Но сейчас, когда вновь прибывшее семейство со всем своим скарбом медленно шло по открытой местности, на всем, что их окружало, лежал отпечаток отнюдь не десятого, тринадцатого, семнадцатого или девятнадцатого века, а Второй мировой. Во время войны здесь стояли немцы. Бараки и многие дома были построены при них. В лесу оставались каменные бункеры, совершенно целые, а на вершинах утесов над морем – артиллерийские батареи. В окрестностях имелся даже старый немецкий аэродром.

Дом, в котором семье предстояло жить в первый год, стоял посреди леса – деревянный, с красными стенами и белыми наличниками. С моря, которого отсюда нельзя было видеть, хотя до него было всего с полкилометра, доносился ровный шум прибоя. Пахло лесом и солью.

Отец поставил на землю чемоданы, достал ключи и отпер дверь. Внутри оказалась прихожая, кухня, гостиная с дровяной печью, ванная комната, служившая также и прачечной, на втором этаже – три спальни. Стены были неутепленные, кухня – самая простая. Ни телефона, ни посудомоечной машины, ни телевизора – ничего этого не было.

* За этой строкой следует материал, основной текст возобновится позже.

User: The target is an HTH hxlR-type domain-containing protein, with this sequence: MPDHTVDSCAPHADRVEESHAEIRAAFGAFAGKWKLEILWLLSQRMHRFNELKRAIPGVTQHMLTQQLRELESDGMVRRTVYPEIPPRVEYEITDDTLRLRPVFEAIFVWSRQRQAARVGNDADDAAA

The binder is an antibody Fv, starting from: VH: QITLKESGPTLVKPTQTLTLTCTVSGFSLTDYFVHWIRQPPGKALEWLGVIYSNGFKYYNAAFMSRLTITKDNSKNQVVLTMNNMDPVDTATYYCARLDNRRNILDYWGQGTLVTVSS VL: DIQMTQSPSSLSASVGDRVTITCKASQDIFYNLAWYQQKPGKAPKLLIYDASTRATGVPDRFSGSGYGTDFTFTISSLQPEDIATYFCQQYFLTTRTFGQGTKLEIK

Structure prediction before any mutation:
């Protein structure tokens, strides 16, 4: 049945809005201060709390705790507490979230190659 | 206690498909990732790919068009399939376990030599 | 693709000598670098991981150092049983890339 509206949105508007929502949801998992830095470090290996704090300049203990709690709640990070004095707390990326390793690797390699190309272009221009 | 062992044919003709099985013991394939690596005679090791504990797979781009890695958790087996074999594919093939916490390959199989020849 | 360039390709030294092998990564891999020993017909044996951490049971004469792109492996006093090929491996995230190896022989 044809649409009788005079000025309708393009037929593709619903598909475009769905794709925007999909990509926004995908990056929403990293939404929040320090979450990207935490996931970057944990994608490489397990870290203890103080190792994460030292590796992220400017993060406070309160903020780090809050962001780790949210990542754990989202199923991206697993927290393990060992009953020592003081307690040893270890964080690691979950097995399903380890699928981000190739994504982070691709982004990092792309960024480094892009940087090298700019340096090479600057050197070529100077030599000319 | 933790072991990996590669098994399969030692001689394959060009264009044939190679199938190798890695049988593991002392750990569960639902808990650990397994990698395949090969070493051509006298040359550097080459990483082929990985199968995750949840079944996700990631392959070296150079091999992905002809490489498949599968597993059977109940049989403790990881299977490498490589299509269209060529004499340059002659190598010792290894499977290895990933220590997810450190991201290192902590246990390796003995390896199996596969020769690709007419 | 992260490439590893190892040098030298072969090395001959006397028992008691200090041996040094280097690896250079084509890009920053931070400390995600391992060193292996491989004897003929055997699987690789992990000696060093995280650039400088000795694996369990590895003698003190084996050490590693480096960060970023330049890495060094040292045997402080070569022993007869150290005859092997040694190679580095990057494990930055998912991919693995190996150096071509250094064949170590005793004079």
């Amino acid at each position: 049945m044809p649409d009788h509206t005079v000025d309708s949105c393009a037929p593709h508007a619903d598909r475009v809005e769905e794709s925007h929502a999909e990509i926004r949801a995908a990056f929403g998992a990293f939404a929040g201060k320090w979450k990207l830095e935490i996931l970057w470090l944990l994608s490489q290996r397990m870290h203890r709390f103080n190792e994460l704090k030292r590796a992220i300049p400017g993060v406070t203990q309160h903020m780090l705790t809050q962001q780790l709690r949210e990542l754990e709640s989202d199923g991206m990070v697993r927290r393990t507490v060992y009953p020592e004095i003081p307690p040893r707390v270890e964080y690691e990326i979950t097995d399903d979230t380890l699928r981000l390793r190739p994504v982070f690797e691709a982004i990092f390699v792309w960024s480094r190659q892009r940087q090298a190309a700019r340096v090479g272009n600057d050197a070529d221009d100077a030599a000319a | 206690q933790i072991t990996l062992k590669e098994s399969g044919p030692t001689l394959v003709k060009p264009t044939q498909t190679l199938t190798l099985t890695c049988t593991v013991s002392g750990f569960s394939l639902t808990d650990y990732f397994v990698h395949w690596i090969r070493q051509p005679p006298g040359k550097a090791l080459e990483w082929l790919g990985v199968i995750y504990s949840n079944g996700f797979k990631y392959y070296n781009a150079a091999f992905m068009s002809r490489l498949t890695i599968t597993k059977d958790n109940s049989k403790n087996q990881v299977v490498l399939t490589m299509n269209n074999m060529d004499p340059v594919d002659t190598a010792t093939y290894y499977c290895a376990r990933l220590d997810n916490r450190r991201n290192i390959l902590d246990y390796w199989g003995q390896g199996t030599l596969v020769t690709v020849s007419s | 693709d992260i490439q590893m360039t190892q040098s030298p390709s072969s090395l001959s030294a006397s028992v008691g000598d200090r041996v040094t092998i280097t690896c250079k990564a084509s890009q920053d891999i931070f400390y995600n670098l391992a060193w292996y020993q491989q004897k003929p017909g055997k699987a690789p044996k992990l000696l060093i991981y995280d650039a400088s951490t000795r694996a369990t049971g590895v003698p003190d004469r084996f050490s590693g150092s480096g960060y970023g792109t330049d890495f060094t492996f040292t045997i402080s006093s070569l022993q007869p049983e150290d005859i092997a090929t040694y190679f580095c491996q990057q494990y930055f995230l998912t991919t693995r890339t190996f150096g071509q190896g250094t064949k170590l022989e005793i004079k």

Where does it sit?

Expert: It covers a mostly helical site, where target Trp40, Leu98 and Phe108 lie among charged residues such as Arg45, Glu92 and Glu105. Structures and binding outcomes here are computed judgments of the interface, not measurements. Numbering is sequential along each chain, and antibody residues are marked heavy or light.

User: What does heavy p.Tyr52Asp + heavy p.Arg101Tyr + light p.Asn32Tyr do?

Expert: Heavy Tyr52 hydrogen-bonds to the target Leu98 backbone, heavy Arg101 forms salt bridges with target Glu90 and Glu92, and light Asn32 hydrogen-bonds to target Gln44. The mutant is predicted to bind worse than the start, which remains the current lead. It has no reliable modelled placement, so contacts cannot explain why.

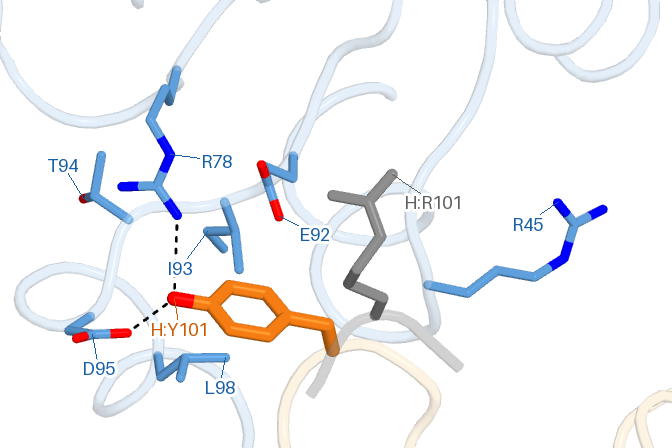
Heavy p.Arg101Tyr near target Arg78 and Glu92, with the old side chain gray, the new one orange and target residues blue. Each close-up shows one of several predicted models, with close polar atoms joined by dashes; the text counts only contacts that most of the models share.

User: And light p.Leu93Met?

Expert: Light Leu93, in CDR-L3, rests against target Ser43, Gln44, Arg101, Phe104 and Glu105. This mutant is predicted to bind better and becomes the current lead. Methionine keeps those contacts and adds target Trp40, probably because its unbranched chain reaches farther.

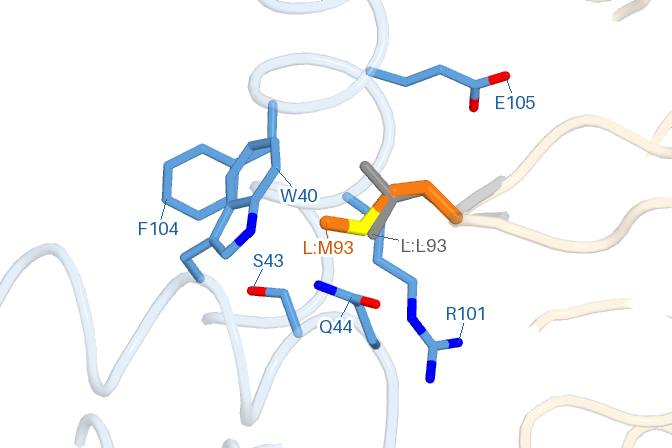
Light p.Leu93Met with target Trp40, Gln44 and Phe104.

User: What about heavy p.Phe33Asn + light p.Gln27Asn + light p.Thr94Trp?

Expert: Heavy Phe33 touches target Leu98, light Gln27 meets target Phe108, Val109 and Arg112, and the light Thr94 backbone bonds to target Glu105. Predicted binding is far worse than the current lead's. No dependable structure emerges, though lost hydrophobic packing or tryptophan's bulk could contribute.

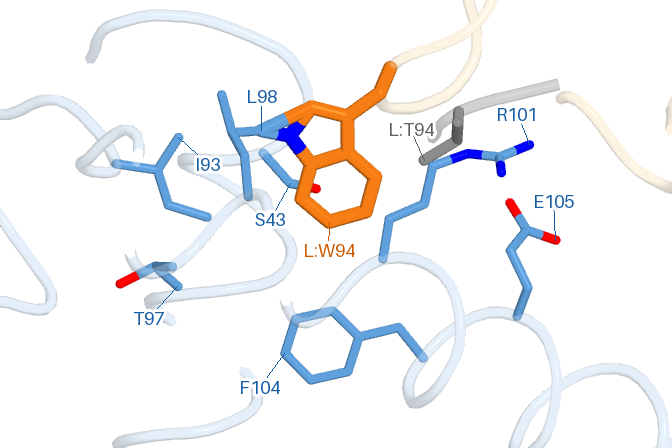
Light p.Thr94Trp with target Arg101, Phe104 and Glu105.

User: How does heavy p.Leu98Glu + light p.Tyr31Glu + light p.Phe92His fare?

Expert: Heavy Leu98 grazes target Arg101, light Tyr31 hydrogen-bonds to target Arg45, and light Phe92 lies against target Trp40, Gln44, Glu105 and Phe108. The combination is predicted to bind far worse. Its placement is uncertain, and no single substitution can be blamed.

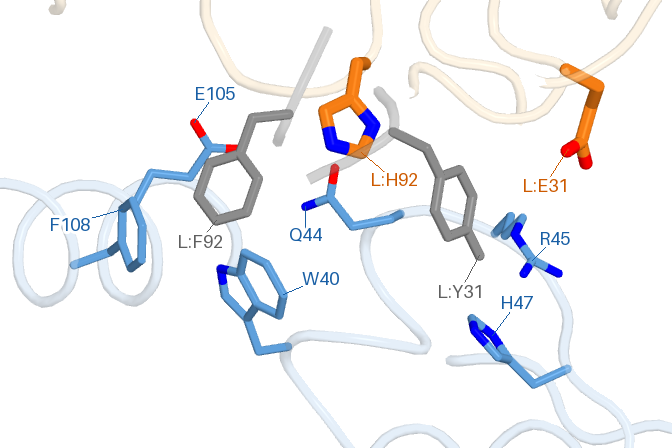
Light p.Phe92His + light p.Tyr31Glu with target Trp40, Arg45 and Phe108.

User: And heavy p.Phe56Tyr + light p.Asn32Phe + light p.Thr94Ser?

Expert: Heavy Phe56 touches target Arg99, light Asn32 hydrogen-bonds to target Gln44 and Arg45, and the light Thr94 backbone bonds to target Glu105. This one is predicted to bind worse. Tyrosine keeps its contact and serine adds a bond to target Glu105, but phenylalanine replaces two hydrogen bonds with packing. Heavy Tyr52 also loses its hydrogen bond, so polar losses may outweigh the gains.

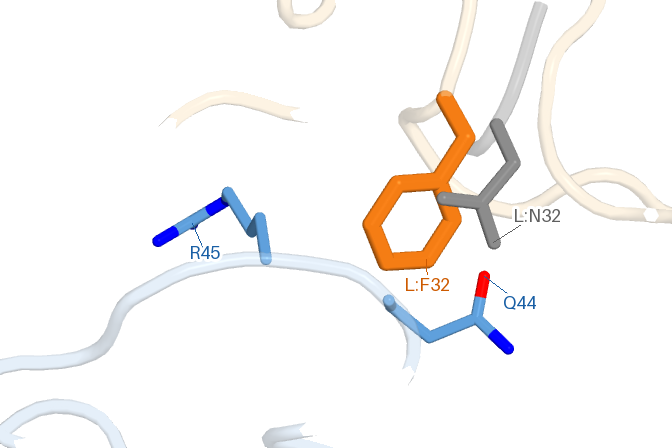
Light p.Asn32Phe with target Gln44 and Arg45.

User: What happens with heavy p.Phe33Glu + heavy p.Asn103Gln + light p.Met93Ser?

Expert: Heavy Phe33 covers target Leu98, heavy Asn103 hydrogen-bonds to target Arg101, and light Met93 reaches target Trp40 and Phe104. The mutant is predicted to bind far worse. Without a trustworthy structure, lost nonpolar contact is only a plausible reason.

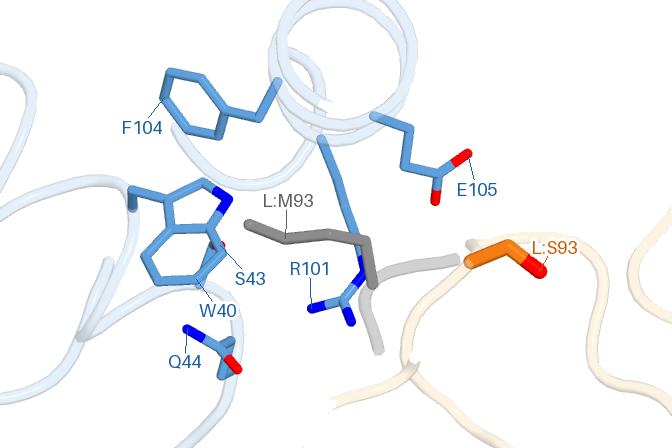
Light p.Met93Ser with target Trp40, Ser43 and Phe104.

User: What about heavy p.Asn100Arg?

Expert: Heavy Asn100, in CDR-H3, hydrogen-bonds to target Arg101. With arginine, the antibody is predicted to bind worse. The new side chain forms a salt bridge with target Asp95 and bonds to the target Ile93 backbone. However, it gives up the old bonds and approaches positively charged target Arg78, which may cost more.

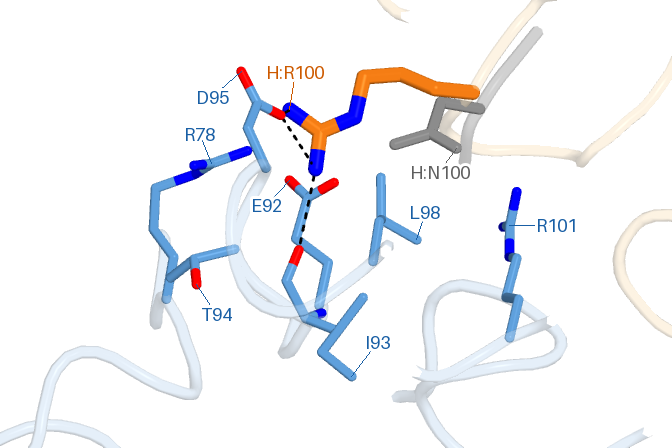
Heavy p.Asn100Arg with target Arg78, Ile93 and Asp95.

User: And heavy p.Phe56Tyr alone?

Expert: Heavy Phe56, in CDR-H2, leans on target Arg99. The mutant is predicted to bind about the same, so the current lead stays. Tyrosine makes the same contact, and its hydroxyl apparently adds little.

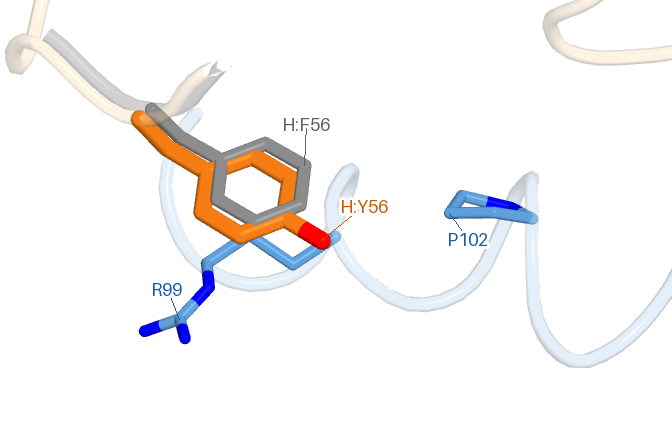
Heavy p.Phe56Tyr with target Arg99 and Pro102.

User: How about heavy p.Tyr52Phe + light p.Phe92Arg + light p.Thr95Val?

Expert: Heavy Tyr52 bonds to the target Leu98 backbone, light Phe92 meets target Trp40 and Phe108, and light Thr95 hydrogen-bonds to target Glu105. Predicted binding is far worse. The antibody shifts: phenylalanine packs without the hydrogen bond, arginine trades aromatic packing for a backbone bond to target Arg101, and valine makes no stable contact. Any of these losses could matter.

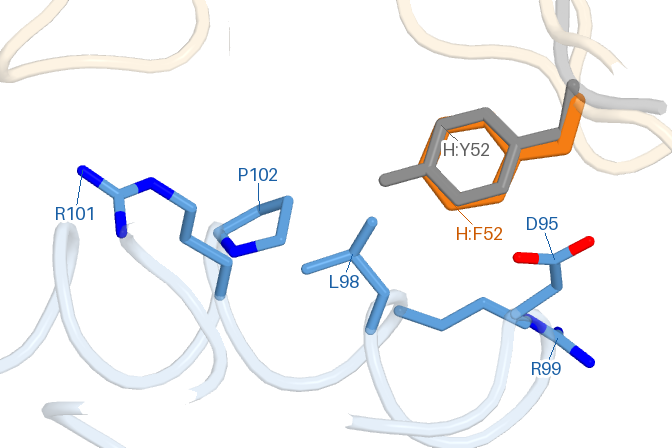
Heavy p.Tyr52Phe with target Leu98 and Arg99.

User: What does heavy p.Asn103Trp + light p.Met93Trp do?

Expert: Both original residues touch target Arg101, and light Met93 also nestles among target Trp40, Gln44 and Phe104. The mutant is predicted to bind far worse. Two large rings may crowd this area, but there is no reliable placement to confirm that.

– Ну, вот мы и дома, – сказал отец, занося чемоданы в одну из спален; Ингве понесся от окна к окну, чтобы выглянуть из каждого, а мать поставила коляску со спящим младенцем на крыльце.

* * *

Ничего из этого я, конечно же, не помню. Отождествить себя самого с младенцем на сделанной родителями фотографии, просто невозможно, – то есть это до такой степени трудно, что как-то даже язык не поворачивается сказать «я» про маленькое существо, лежащее, допустим, на пеленальном столике, с неожиданно красным, сморщенным личиком и растопыренными ручками и ножками, заходящееся в крике, причин которого никто уже не вспомнит, или, например, на меховом коврике, в белой пижамке, тоже красное, с большими черными, чуть косящими глазами? Неужели это создание и есть тот, кто все это пишет теперь в Мальмё? И неужели вот это создание то же самое существо, что и тот сорокалетний мужчина, который сейчас, хмурым сентябрьским днем сидя за письменным столом в Мальмё, под звуки уличного шума и завывание ветра в старых вентиляционных трубах пишет эти слова, а еще сорок лет спустя он же будет горбатым трясущимся старикашкой, доживающим век в каком-нибудь доме престарелых посреди шведских лесов? Не говоря уже про мертвое тело, которое когда-нибудь положат на стол в морге? Про него также будут говорить «Карл Уве». Ну, разве это не поразительно, что одно и то же простое имя охватывает их всех – и зародыш во чреве матери, и младенца на пеленальном столике, и сорокалетнего мужчину за компьютером, и старика в кресле, и труп на столе в морге? Разве не правильней было бы называть их разными именами, коль скоро их личность и самовосприятие до такой степени различаются? Зародыш, например, назвать Йенсом Уве, младенца – Нилсом Уве, мальчика от пяти до десяти лет – Пером Уве, с десяти до двенадцати – Гейром Уве, подростка тринадцати – семнадцати лет – Куртом Уве, парня семнадцати – двадцати трех лет – Юном Уве, с двадцати трех до тридцати – Туром Уве, тридцати-сорокалетнего мужчину – Карлом Уве и т. д. и т. д.? Тогда первая часть имени уточняла бы принадлежность к определенной возрастной ступени, вторая напоминала бы, что речь идет об одной и той же личности, а фамилия указывала на семейное происхождение.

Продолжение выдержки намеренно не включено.